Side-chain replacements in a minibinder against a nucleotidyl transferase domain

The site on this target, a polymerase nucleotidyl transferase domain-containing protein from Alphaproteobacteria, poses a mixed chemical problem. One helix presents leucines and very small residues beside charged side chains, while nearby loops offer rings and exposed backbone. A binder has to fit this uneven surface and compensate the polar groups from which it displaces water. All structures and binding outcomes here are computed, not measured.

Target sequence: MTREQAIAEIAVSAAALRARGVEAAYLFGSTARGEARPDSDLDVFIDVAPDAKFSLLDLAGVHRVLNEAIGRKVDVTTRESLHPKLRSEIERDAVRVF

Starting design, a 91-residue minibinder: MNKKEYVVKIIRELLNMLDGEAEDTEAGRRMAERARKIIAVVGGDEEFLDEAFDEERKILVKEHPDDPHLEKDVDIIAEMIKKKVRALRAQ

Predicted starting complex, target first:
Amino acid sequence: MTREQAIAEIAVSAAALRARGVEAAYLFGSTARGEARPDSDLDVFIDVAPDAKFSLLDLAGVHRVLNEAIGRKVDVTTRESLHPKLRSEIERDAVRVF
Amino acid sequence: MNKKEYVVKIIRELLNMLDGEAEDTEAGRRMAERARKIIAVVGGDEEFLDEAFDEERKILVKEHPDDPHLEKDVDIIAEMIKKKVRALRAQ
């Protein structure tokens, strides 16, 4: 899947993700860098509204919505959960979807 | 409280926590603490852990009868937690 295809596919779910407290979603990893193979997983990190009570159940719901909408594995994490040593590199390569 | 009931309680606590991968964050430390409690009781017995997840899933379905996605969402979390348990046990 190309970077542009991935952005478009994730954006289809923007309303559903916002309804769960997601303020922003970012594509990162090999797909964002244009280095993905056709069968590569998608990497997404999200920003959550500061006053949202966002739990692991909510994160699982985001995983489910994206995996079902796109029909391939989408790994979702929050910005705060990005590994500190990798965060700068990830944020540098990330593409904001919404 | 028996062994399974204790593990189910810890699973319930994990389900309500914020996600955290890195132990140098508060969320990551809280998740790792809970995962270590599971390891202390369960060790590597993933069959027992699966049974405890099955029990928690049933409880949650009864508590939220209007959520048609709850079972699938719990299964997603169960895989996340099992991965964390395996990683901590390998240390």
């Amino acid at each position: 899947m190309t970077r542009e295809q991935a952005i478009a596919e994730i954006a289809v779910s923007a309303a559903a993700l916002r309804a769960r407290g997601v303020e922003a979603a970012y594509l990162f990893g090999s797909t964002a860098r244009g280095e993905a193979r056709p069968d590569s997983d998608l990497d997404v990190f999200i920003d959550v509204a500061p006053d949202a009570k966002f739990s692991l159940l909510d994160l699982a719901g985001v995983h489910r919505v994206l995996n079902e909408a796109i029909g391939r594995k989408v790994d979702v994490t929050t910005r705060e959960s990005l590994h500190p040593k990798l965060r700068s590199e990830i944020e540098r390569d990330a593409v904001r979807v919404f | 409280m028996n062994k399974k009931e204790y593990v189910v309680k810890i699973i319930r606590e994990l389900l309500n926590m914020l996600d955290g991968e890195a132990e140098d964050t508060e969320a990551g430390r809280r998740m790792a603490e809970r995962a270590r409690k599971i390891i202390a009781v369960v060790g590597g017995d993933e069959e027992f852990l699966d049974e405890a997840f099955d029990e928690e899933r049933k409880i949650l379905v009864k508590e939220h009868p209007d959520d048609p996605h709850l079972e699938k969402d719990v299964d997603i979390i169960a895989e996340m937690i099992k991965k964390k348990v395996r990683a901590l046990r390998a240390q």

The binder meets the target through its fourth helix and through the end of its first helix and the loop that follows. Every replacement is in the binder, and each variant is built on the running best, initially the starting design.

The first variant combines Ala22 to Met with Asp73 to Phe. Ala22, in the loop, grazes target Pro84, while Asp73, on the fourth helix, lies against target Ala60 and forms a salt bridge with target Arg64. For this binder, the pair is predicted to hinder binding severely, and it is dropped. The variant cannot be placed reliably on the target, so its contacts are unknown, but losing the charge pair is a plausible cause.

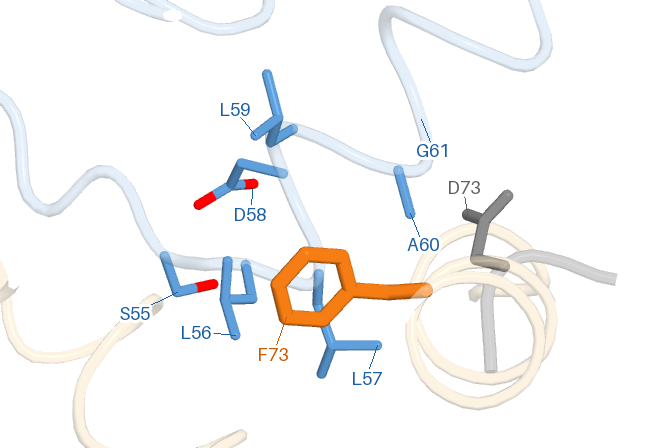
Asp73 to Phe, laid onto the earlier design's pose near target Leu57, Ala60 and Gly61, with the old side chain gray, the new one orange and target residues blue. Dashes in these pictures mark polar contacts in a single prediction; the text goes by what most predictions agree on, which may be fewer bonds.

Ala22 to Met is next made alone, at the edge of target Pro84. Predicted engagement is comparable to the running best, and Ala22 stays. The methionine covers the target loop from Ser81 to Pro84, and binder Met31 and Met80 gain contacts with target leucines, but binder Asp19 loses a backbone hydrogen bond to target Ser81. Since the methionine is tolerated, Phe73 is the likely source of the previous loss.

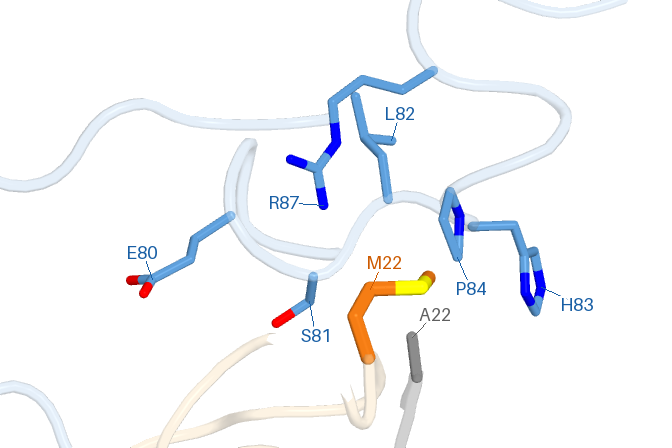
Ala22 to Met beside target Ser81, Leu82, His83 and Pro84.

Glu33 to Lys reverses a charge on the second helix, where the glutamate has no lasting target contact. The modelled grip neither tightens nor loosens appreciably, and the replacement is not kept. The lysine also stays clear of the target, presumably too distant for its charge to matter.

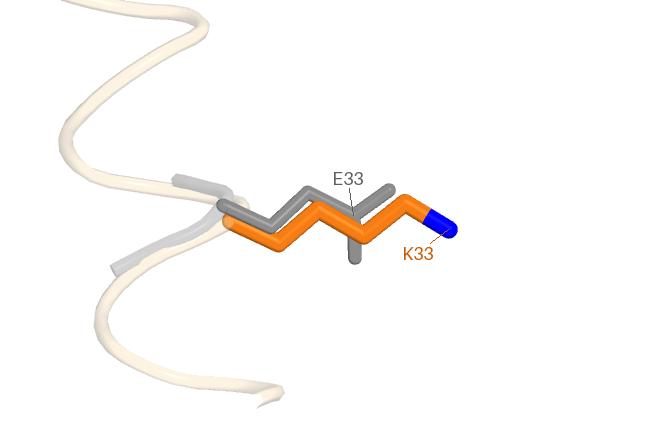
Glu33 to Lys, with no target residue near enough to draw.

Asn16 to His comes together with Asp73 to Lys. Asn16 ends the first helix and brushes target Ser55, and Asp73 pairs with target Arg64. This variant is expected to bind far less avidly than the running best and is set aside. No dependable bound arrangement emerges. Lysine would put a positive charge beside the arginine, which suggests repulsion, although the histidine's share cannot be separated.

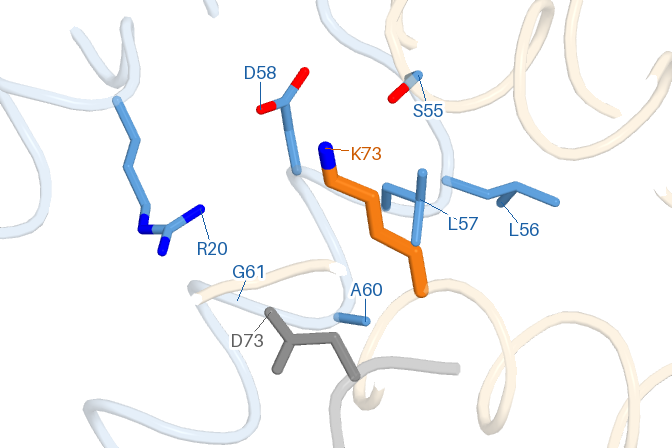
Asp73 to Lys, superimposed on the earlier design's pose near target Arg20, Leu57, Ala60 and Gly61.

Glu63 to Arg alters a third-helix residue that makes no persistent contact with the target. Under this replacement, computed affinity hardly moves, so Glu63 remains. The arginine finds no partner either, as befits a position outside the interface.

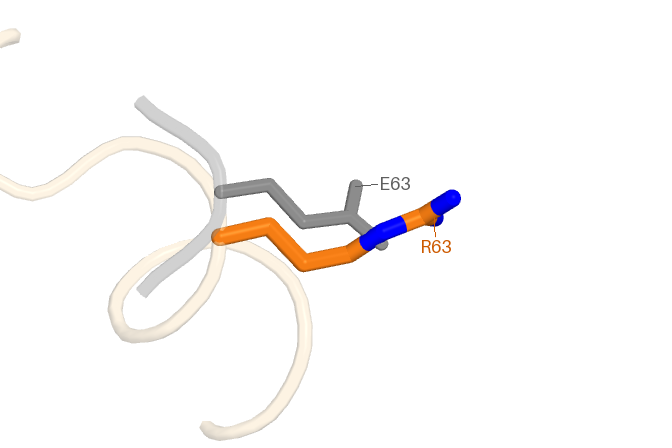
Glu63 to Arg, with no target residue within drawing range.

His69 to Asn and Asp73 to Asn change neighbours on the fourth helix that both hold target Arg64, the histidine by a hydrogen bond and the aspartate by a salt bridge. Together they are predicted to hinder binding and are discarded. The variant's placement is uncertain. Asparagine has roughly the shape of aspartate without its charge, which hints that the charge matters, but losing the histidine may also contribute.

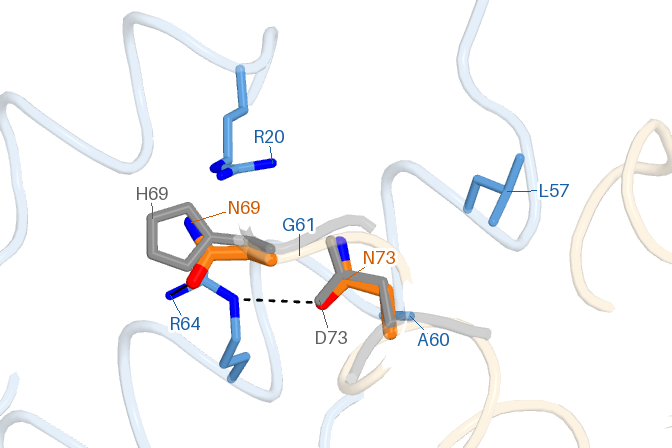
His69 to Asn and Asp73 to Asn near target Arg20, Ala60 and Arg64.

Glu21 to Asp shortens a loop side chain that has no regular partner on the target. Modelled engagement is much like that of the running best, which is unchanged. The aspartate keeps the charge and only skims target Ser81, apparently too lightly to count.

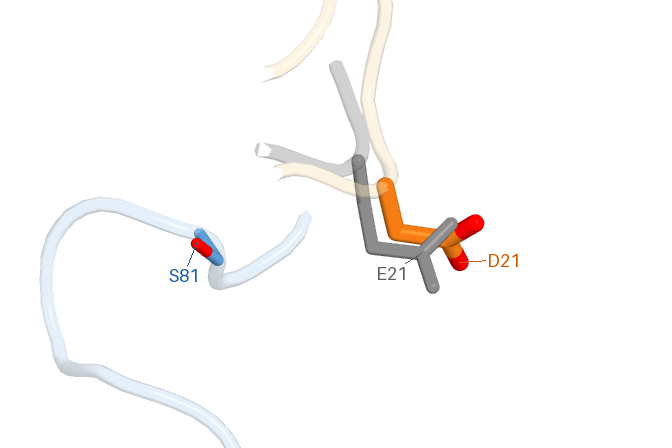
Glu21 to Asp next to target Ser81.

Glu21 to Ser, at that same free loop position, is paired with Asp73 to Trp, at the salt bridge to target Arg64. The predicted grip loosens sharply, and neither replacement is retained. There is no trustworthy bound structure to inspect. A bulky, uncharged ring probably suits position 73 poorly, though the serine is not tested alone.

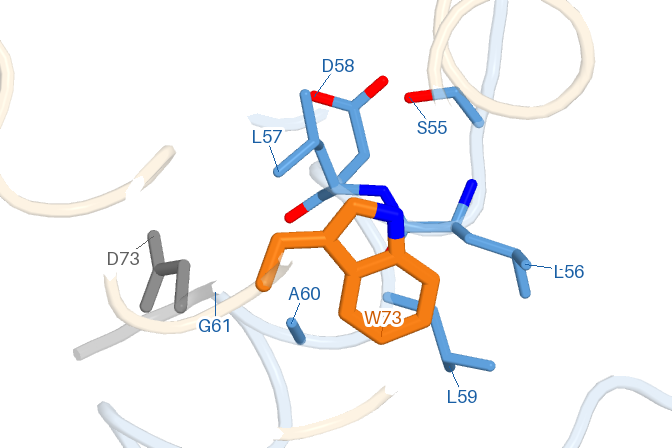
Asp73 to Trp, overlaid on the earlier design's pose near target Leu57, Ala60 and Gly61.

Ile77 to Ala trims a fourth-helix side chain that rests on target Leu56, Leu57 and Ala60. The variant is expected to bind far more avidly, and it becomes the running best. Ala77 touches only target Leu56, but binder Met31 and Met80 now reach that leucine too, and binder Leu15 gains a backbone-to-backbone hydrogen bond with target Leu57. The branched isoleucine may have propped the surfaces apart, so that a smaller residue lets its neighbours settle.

- Task brief
An exact copy of the listing is needed, minus its pictures.

- Answer for the task
Side-chain replacements in a minibinder against a nucleotidyl transferase domain

The site on this target, a polymerase nucleotidyl transferase domain-containing protein from Alphaproteobacteria, poses a mixed chemical problem. One helix presents leucines and very small residues beside charged side chains, while nearby loops offer rings and exposed backbone. A binder has to fit this uneven surface and compensate the polar groups from which it displaces water. All structures and binding outcomes here are computed, not measured.

Target sequence: MTREQAIAEIAVSAAALRARGVEAAYLFGSTARGEARPDSDLDVFIDVAPDAKFSLLDLAGVHRVLNEAIGRKVDVTTRESLHPKLRSEIERDAVRVF

Starting design, a 91-residue minibinder: MNKKEYVVKIIRELLNMLDGEAEDTEAGRRMAERARKIIAVVGGDEEFLDEAFDEERKILVKEHPDDPHLEKDVDIIAEMIKKKVRALRAQ

Predicted starting complex, target first:
Amino acid sequence: MTREQAIAEIAVSAAALRARGVEAAYLFGSTARGEARPDSDLDVFIDVAPDAKFSLLDLAGVHRVLNEAIGRKVDVTTRESLHPKLRSEIERDAVRVF
Amino acid sequence: MNKKEYVVKIIRELLNMLDGEAEDTEAGRRMAERARKIIAVVGGDEEFLDEAFDEERKILVKEHPDDPHLEKDVDIIAEMIKKKVRALRAQ
């Protein structure tokens, strides 16, 4: 899947993700860098509204919505959960979807 | 409280926590603490852990009868937690 295809596919779910407290979603990893193979997983990190009570159940719901909408594995994490040593590199390569 | 009931309680606590991968964050430390409690009781017995997840899933379905996605969402979390348990046990 190309970077542009991935952005478009994730954006289809923007309303559903916002309804769960997601303020922003970012594509990162090999797909964002244009280095993905056709069968590569998608990497997404999200920003959550500061006053949202966002739990692991909510994160699982985001995983489910994206995996079902796109029909391939989408790994979702929050910005705060990005590994500190990798965060700068990830944020540098990330593409904001919404 | 028996062994399974204790593990189910810890699973319930994990389900309500914020996600955290890195132990140098508060969320990551809280998740790792809970995962270590599971390891202390369960060790590597993933069959027992699966049974405890099955029990928690049933409880949650009864508590939220209007959520048609709850079972699938719990299964997603169960895989996340099992991965964390395996990683901590390998240390």
């Amino acid at each position: 899947m190309t970077r542009e295809q991935a952005i478009a596919e994730i954006a289809v779910s923007a309303a559903a993700l916002r309804a769960r407290g997601v303020e922003a979603a970012y594509l990162f990893g090999s797909t964002a860098r244009g280095e993905a193979r056709p069968d590569s997983d998608l990497d997404v990190f999200i920003d959550v509204a500061p006053d949202a009570k966002f739990s692991l159940l909510d994160l699982a719901g985001v995983h489910r919505v994206l995996n079902e909408a796109i029909g391939r594995k989408v790994d979702v994490t929050t910005r705060e959960s990005l590994h500190p040593k990798l965060r700068s590199e990830i944020e540098r390569d990330a593409v904001r979807v919404f | 409280m028996n062994k399974k009931e204790y593990v189910v309680k810890i699973i319930r606590e994990l389900l309500n926590m914020l996600d955290g991968e890195a132990e140098d964050t508060e969320a990551g430390r809280r998740m790792a603490e809970r995962a270590r409690k599971i390891i202390a009781v369960v060790g590597g017995d993933e069959e027992f852990l699966d049974e405890a997840f099955d029990e928690e899933r049933k409880i949650l379905v009864k508590e939220h009868p209007d959520d048609p996605h709850l079972e699938k969402d719990v299964d997603i979390i169960a895989e996340m937690i099992k991965k964390k348990v395996r990683a901590l046990r390998a240390q």

The binder meets the target through its fourth helix and through the end of its first helix and the loop that follows. Every replacement is in the binder, and each variant is built on the running best, initially the starting design.

The first variant combines Ala22 to Met with Asp73 to Phe. Ala22, in the loop, grazes target Pro84, while Asp73, on the fourth helix, lies against target Ala60 and forms a salt bridge with target Arg64. For this binder, the pair is predicted to hinder binding severely, and it is dropped. The variant cannot be placed reliably on the target, so its contacts are unknown, but losing the charge pair is a plausible cause.

Asp73 to Phe, laid onto the earlier design's pose near target Leu57, Ala60 and Gly61, with the old side chain gray, the new one orange and target residues blue. Dashes in these pictures mark polar contacts in a single prediction; the text goes by what most predictions agree on, which may be fewer bonds.

Ala22 to Met is next made alone, at the edge of target Pro84. Predicted engagement is comparable to the running best, and Ala22 stays. The methionine covers the target loop from Ser81 to Pro84, and binder Met31 and Met80 gain contacts with target leucines, but binder Asp19 loses a backbone hydrogen bond to target Ser81. Since the methionine is tolerated, Phe73 is the likely source of the previous loss.

Ala22 to Met beside target Ser81, Leu82, His83 and Pro84.

Glu33 to Lys reverses a charge on the second helix, where the glutamate has no lasting target contact. The modelled grip neither tightens nor loosens appreciably, and the replacement is not kept. The lysine also stays clear of the target, presumably too distant for its charge to matter.

Glu33 to Lys, with no target residue near enough to draw.

Asn16 to His comes together with Asp73 to Lys. Asn16 ends the first helix and brushes target Ser55, and Asp73 pairs with target Arg64. This variant is expected to bind far less avidly than the running best and is set aside. No dependable bound arrangement emerges. Lysine would put a positive charge beside the arginine, which suggests repulsion, although the histidine's share cannot be separated.

Asp73 to Lys, superimposed on the earlier design's pose near target Arg20, Leu57, Ala60 and Gly61.

Glu63 to Arg alters a third-helix residue that makes no persistent contact with the target. Under this replacement, computed affinity hardly moves, so Glu63 remains. The arginine finds no partner either, as befits a position outside the interface.

Glu63 to Arg, with no target residue within drawing range.

His69 to Asn and Asp73 to Asn change neighbours on the fourth helix that both hold target Arg64, the histidine by a hydrogen bond and the aspartate by a salt bridge. Together they are predicted to hinder binding and are discarded. The variant's placement is uncertain. Asparagine has roughly the shape of aspartate without its charge, which hints that the charge matters, but losing the histidine may also contribute.

His69 to Asn and Asp73 to Asn near target Arg20, Ala60 and Arg64.

Glu21 to Asp shortens a loop side chain that has no regular partner on the target. Modelled engagement is much like that of the running best, which is unchanged. The aspartate keeps the charge and only skims target Ser81, apparently too lightly to count.

Glu21 to Asp next to target Ser81.

Glu21 to Ser, at that same free loop position, is paired with Asp73 to Trp, at the salt bridge to target Arg64. The predicted grip loosens sharply, and neither replacement is retained. There is no trustworthy bound structure to inspect. A bulky, uncharged ring probably suits position 73 poorly, though the serine is not tested alone.

Asp73 to Trp, overlaid on the earlier design's pose near target Leu57, Ala60 and Gly61.

Ile77 to Ala trims a fourth-helix side chain that rests on target Leu56, Leu57 and Ala60. The variant is expected to bind far more avidly, and it becomes the running best. Ala77 touches only target Leu56, but binder Met31 and Met80 now reach that leucine too, and binder Leu15 gains a backbone-to-backbone hydrogen bond with target Leu57. The branched isoleucine may have propped the surfaces apart, so that a smaller residue lets its neighbours settle.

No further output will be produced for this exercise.